- _Task prompt_
Wherever the word "Arthrobacter" occurs in the listing below, copy that whole line.

- _Given records_
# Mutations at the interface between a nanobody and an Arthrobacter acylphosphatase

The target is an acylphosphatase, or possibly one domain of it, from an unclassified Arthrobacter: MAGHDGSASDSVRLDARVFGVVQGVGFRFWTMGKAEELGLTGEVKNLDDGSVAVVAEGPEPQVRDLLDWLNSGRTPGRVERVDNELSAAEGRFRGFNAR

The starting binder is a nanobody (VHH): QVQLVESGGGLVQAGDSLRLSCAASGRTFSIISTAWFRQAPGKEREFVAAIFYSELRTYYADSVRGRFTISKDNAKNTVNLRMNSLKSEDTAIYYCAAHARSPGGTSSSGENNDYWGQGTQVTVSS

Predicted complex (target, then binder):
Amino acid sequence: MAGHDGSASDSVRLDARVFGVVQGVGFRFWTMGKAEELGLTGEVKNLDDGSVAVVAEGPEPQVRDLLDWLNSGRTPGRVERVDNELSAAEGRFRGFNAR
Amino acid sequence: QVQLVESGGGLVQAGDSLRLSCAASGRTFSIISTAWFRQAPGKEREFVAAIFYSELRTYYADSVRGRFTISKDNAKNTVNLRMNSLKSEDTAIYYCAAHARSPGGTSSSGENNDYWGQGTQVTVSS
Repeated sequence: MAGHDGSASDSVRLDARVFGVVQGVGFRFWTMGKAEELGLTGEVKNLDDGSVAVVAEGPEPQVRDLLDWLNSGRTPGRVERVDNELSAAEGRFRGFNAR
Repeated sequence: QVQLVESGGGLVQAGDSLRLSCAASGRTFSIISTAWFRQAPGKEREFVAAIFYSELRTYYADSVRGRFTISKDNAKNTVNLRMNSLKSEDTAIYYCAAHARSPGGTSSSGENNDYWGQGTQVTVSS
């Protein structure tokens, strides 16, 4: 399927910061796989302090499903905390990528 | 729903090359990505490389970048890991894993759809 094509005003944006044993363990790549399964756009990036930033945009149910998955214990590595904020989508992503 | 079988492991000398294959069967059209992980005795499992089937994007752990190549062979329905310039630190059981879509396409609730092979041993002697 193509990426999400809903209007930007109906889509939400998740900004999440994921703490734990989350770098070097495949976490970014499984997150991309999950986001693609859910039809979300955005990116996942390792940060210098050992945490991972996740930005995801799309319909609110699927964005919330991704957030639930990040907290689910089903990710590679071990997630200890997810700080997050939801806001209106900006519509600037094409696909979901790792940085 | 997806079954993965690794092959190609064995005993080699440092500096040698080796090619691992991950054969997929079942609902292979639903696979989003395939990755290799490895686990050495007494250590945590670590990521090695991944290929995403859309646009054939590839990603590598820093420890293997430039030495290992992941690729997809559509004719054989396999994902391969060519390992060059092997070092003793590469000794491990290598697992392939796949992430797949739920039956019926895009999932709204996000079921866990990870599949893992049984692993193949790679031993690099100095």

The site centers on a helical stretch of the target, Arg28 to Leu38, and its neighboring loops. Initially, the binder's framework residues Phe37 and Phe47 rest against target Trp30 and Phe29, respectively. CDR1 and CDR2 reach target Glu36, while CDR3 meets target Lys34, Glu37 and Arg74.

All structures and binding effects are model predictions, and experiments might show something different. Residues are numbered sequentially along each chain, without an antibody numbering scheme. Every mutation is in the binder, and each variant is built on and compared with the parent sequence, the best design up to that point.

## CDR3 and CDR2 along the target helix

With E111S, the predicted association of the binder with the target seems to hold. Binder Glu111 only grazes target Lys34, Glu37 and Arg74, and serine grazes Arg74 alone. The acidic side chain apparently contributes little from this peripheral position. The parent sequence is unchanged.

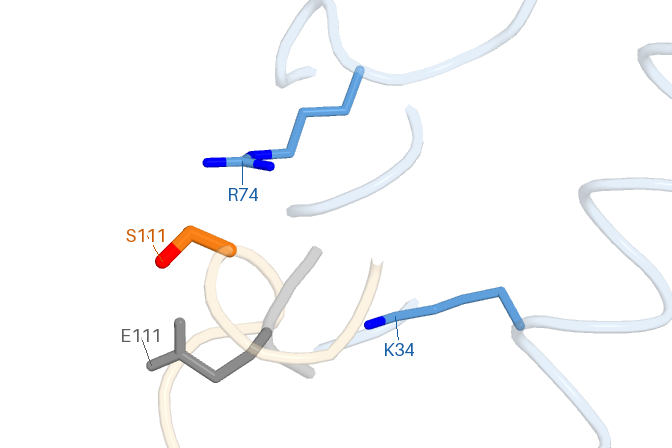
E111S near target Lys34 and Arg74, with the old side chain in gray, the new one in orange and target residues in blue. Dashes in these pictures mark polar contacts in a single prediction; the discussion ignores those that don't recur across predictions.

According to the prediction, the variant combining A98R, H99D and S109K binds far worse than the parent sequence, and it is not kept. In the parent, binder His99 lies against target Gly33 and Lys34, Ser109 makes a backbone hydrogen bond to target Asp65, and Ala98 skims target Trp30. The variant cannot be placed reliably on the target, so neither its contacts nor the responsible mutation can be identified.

- _Task result_
# Mutations at the interface between a nanobody and an Arthrobacter acylphosphatase
The target is an acylphosphatase, or possibly one domain of it, from an unclassified Arthrobacter: MAGHDGSASDSVRLDARVFGVVQGVGFRFWTMGKAEELGLTGEVKNLDDGSVAVVAEGPEPQVRDLLDWLNSGRTPGRVERVDNELSAAEGRFRGFNAR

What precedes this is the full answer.